What needs reproducing is the run of lines in the data below starting at the line with "G32S beside target" and ending at the line with "L54K with target Trp56 and Glu60.", both ends included. Copy it exactly, without pictures, and add nothing.
Top of Stored data
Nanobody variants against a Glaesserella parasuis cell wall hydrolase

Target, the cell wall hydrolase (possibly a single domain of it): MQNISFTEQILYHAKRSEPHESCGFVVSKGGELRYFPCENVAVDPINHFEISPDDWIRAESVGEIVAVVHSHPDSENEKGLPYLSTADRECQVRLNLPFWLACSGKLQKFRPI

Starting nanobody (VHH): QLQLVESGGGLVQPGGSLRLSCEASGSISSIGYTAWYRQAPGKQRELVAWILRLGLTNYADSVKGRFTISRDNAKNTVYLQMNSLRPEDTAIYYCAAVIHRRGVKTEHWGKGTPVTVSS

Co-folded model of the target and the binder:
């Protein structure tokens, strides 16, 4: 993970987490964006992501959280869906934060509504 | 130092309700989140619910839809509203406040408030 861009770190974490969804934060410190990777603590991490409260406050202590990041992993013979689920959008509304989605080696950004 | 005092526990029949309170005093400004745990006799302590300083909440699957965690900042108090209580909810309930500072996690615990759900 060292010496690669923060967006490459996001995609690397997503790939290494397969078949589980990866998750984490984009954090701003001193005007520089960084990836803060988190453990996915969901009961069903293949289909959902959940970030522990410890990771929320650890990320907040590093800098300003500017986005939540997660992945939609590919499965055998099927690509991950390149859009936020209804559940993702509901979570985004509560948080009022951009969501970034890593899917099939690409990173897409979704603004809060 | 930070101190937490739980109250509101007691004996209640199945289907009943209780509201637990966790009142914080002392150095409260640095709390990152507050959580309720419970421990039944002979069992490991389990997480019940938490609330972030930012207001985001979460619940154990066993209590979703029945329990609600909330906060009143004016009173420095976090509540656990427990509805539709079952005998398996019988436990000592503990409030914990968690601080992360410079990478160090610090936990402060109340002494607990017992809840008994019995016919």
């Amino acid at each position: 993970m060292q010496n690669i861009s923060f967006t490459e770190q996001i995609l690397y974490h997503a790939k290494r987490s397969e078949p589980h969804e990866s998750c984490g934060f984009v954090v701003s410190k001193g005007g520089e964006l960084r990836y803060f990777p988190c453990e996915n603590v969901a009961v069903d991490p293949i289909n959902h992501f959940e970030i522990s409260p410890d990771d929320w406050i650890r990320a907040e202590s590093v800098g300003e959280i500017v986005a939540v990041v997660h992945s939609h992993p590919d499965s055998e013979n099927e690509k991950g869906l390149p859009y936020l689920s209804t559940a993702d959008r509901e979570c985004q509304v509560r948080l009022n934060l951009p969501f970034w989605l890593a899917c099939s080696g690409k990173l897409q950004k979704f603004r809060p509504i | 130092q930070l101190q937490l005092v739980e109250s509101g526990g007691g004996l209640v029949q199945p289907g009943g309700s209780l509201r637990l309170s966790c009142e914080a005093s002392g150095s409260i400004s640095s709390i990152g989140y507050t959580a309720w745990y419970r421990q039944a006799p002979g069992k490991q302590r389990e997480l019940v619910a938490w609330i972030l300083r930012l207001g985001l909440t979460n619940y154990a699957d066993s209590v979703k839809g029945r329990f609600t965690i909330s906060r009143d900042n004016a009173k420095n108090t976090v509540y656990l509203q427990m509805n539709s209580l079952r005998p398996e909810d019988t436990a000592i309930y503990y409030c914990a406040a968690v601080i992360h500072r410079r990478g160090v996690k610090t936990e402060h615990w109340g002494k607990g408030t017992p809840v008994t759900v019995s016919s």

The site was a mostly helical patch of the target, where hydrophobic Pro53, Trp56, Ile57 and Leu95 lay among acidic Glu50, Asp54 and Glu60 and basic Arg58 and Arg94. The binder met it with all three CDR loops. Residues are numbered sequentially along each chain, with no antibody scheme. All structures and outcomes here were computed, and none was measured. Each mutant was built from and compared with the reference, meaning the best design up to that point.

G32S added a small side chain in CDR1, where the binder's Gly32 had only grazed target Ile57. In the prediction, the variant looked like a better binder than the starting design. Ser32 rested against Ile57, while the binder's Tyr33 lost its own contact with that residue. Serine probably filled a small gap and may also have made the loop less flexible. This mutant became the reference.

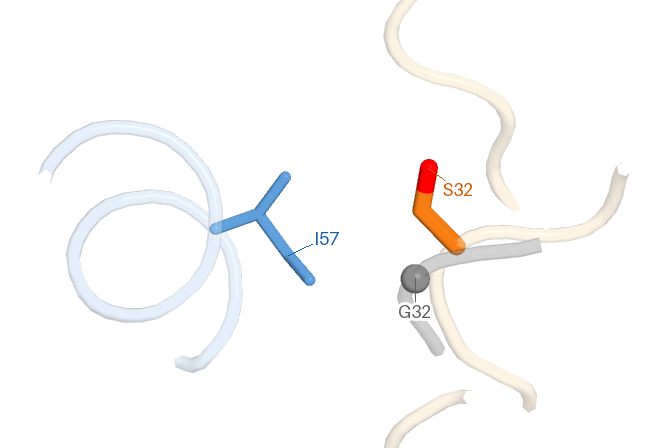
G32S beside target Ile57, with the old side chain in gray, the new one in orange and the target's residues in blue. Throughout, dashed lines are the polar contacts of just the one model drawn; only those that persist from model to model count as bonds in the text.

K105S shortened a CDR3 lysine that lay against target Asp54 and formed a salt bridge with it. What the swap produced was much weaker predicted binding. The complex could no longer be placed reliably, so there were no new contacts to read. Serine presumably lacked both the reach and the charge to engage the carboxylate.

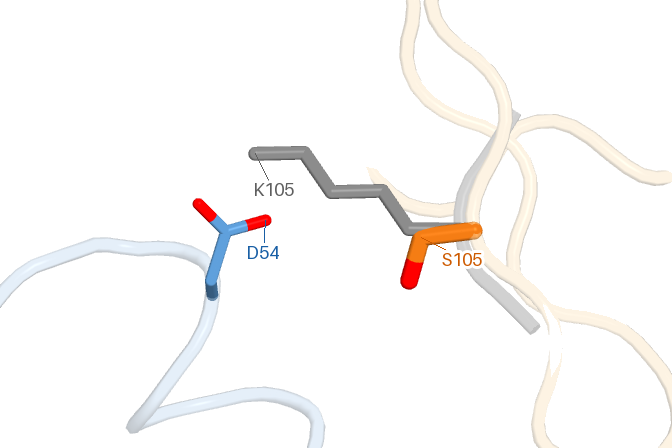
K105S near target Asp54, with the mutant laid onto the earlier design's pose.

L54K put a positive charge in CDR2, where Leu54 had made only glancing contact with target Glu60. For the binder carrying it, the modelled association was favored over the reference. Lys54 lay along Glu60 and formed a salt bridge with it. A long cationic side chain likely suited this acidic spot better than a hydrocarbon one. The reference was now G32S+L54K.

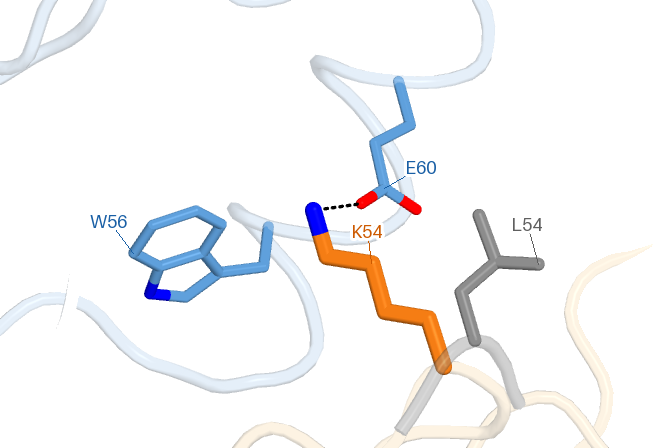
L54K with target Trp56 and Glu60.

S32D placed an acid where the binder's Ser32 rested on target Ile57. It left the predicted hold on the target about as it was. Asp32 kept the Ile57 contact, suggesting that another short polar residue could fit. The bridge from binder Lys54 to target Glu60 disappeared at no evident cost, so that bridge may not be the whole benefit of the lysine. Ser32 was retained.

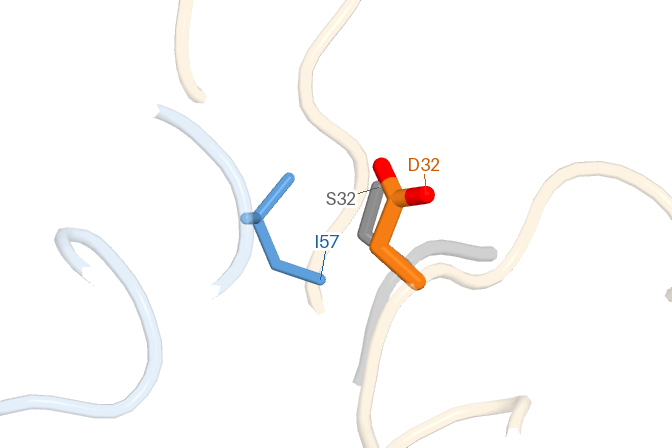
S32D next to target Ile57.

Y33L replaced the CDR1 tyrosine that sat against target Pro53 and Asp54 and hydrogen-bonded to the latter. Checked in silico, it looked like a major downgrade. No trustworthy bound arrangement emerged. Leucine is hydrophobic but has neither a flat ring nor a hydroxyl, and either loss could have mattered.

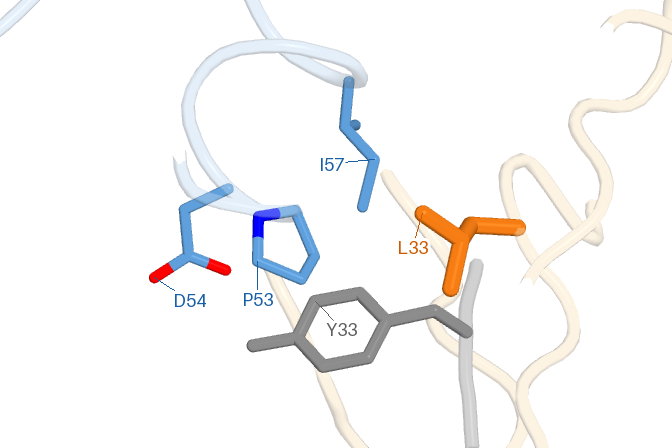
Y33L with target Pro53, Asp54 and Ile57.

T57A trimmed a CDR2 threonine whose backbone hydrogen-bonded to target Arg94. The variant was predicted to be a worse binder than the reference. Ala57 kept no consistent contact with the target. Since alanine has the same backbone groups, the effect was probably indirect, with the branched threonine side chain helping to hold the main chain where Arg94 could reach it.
Bottom of Stored data
* [Response]
G32S beside target Ile57, with the old side chain in gray, the new one in orange and the target's residues in blue. Throughout, dashed lines are the polar contacts of just the one model drawn; only those that persist from model to model count as bonds in the text.

K105S shortened a CDR3 lysine that lay against target Asp54 and formed a salt bridge with it. What the swap produced was much weaker predicted binding. The complex could no longer be placed reliably, so there were no new contacts to read. Serine presumably lacked both the reach and the charge to engage the carboxylate.

K105S near target Asp54, with the mutant laid onto the earlier design's pose.

L54K put a positive charge in CDR2, where Leu54 had made only glancing contact with target Glu60. For the binder carrying it, the modelled association was favored over the reference. Lys54 lay along Glu60 and formed a salt bridge with it. A long cationic side chain likely suited this acidic spot better than a hydrocarbon one. The reference was now G32S+L54K.

L54K with target Trp56 and Glu60.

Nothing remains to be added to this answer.